Directions for this task:
Using the entries that follow, transcribe only the lines from the line with "Methionine (orange) in" to the line with "Proline in place of Leu49, with", both included, exactly as they stand and without pictures.

*** Entries supplied ***

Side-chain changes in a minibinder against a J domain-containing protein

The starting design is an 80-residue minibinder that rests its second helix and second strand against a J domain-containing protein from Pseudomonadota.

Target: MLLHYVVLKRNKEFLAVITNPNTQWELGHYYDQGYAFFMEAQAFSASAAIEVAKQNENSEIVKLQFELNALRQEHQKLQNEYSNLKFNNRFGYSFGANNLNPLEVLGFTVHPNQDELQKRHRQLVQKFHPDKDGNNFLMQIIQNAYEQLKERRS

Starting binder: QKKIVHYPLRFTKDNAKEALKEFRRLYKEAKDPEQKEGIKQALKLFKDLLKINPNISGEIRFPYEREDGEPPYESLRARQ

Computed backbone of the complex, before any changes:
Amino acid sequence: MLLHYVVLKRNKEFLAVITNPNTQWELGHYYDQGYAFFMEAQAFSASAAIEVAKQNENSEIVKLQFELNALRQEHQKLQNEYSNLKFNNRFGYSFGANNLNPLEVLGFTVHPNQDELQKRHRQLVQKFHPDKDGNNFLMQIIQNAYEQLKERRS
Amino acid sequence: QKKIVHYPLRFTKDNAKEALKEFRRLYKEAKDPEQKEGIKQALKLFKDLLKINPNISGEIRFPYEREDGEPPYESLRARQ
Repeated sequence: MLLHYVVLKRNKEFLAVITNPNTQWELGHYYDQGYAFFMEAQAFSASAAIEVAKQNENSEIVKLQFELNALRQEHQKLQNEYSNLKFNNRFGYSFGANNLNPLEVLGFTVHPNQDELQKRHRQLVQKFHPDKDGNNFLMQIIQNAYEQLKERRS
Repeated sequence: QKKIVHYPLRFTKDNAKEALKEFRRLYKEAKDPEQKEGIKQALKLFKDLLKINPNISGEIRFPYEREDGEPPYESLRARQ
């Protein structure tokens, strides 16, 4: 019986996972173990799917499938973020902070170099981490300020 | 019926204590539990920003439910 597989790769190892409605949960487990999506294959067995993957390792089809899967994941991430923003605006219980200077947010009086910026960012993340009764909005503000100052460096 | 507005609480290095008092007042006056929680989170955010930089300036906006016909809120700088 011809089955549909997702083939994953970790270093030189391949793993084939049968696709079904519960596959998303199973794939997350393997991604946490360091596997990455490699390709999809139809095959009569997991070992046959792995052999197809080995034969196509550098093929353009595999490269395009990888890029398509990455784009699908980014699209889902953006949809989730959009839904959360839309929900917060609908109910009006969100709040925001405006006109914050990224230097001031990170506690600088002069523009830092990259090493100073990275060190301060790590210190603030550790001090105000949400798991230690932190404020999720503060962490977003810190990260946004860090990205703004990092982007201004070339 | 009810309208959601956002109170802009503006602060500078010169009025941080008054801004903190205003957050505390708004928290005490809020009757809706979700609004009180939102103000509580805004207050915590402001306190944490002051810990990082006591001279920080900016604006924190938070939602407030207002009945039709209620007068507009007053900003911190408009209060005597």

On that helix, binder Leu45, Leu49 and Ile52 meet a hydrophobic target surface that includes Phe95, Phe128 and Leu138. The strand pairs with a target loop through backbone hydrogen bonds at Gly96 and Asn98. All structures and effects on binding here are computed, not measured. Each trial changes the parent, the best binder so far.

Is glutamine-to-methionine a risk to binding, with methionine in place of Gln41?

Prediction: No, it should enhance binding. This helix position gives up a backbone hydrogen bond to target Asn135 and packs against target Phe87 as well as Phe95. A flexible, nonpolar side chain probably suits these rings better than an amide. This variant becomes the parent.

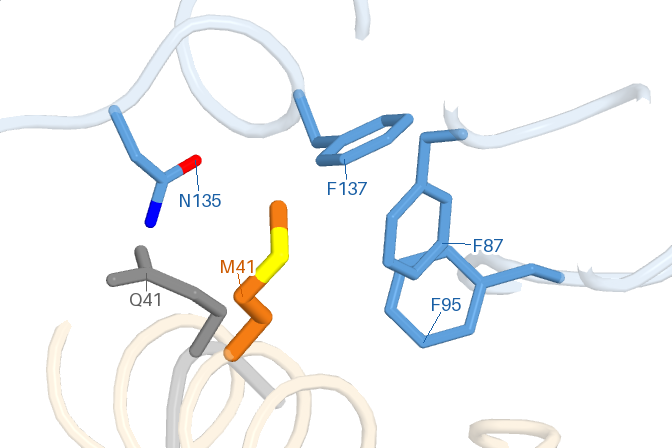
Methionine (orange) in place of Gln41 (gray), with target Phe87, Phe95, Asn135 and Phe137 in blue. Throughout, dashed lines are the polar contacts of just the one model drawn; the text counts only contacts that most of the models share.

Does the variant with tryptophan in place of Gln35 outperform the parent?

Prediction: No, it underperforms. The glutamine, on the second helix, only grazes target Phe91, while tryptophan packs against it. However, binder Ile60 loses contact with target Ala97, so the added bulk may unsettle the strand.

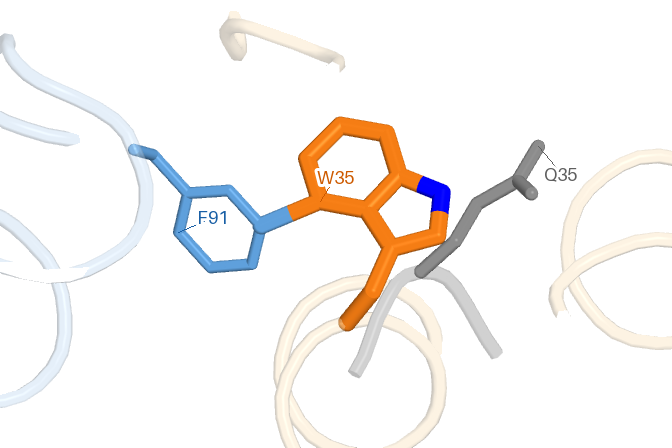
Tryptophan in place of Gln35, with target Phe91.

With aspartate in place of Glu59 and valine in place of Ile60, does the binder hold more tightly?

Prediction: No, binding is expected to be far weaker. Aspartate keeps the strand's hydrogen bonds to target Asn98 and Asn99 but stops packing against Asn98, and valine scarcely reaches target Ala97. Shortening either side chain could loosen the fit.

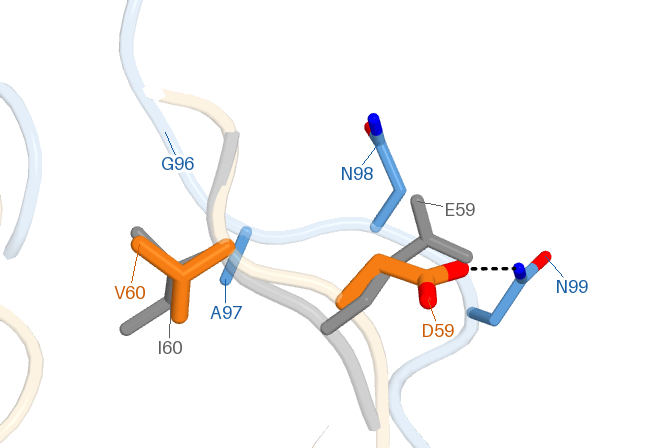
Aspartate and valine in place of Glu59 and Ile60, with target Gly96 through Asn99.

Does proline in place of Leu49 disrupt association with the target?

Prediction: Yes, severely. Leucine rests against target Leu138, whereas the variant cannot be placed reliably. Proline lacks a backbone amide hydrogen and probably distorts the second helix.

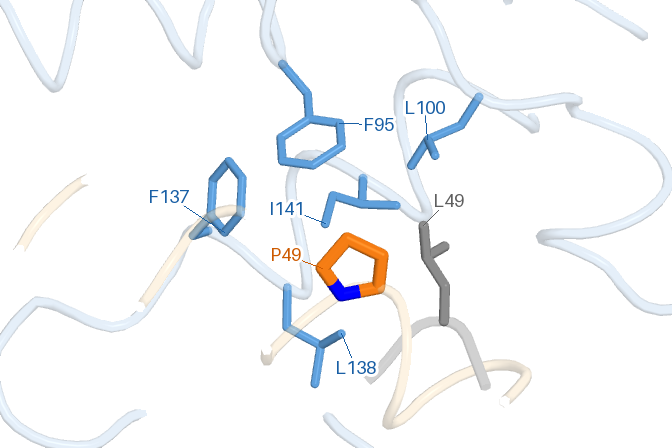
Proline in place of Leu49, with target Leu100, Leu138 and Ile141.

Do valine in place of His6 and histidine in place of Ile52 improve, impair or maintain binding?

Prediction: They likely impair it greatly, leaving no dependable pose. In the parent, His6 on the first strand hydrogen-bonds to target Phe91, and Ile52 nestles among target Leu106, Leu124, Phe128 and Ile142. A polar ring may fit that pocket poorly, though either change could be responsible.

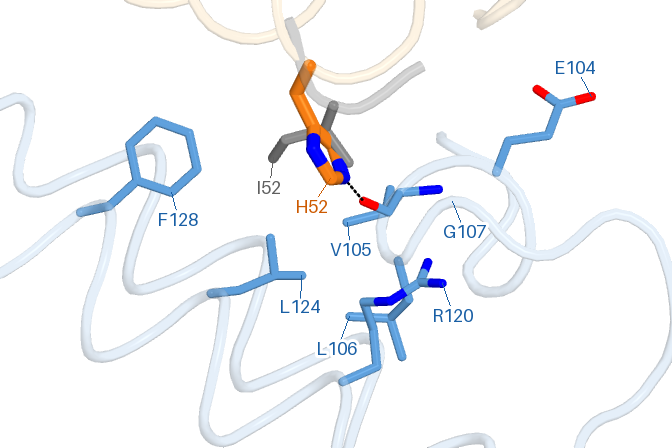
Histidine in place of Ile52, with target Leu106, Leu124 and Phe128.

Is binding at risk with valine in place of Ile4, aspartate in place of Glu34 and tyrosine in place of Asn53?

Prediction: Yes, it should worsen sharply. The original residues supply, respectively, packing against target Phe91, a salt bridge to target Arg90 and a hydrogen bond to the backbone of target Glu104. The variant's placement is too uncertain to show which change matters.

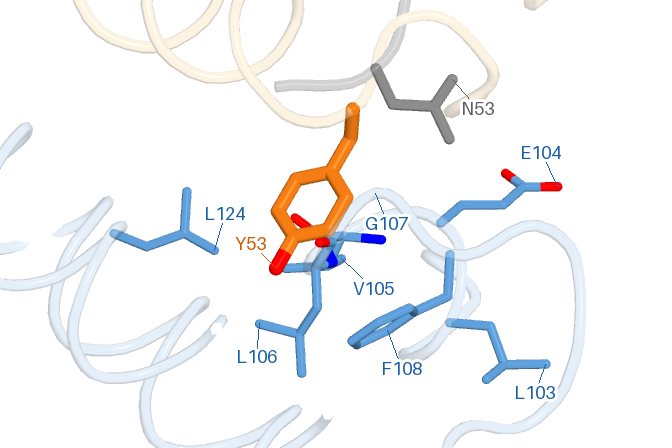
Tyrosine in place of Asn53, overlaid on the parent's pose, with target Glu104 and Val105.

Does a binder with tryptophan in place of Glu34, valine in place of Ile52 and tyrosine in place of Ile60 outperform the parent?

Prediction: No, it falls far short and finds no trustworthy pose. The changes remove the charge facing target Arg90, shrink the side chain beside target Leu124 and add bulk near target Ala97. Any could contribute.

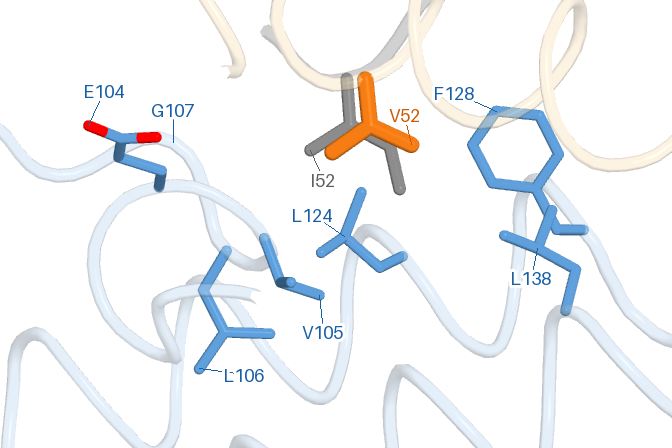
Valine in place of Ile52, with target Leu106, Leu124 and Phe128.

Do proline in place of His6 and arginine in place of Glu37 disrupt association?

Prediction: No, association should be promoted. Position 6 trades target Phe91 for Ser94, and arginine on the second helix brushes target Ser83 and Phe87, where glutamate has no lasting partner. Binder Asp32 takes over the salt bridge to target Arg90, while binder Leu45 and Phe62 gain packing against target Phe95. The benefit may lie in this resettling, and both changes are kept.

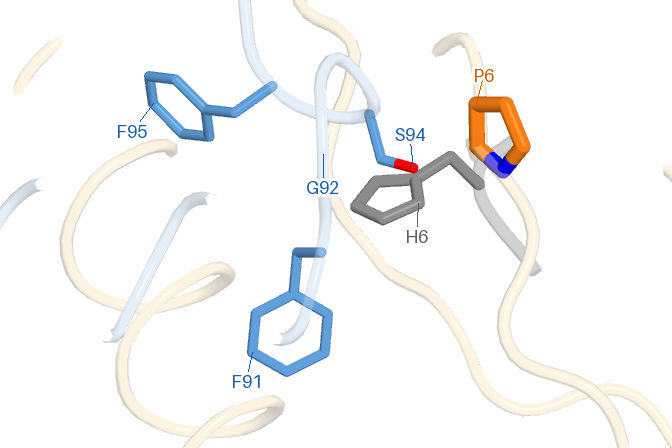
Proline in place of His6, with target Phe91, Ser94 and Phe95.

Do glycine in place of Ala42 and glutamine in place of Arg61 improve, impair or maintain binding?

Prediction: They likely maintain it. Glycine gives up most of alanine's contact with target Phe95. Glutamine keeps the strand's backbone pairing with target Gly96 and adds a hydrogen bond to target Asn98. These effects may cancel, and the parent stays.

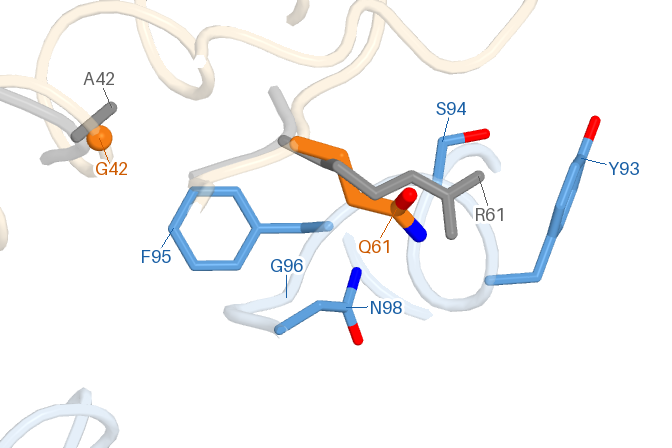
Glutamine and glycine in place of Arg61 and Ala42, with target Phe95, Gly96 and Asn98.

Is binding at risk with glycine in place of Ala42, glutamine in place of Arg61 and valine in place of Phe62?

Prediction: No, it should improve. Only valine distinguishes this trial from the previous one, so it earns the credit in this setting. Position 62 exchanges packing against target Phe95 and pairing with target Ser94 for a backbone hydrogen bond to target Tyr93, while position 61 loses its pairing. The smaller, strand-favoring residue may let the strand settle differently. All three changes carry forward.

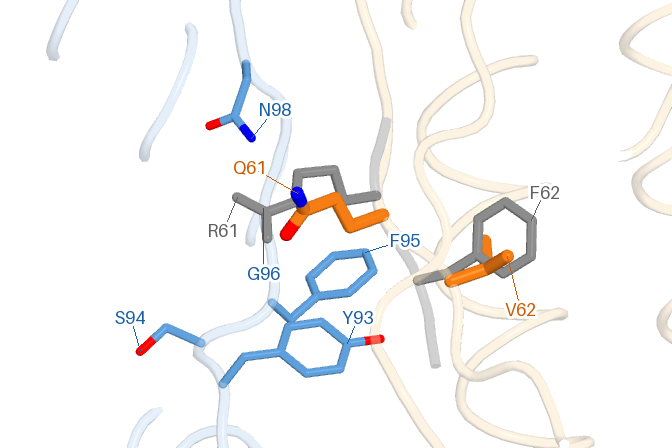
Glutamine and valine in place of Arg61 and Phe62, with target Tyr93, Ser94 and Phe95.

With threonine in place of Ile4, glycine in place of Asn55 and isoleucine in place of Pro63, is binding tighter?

*** End of Entries supplied ***

Answer to this problem:
Methionine (orange) in place of Gln41 (gray), with target Phe87, Phe95, Asn135 and Phe137 in blue. Throughout, dashed lines are the polar contacts of just the one model drawn; the text counts only contacts that most of the models share.

Does the variant with tryptophan in place of Gln35 outperform the parent?

Prediction: No, it underperforms. The glutamine, on the second helix, only grazes target Phe91, while tryptophan packs against it. However, binder Ile60 loses contact with target Ala97, so the added bulk may unsettle the strand.

Tryptophan in place of Gln35, with target Phe91.

With aspartate in place of Glu59 and valine in place of Ile60, does the binder hold more tightly?

Prediction: No, binding is expected to be far weaker. Aspartate keeps the strand's hydrogen bonds to target Asn98 and Asn99 but stops packing against Asn98, and valine scarcely reaches target Ala97. Shortening either side chain could loosen the fit.

Aspartate and valine in place of Glu59 and Ile60, with target Gly96 through Asn99.

Does proline in place of Leu49 disrupt association with the target?

Prediction: Yes, severely. Leucine rests against target Leu138, whereas the variant cannot be placed reliably. Proline lacks a backbone amide hydrogen and probably distorts the second helix.

Proline in place of Leu49, with target Leu100, Leu138 and Ile141.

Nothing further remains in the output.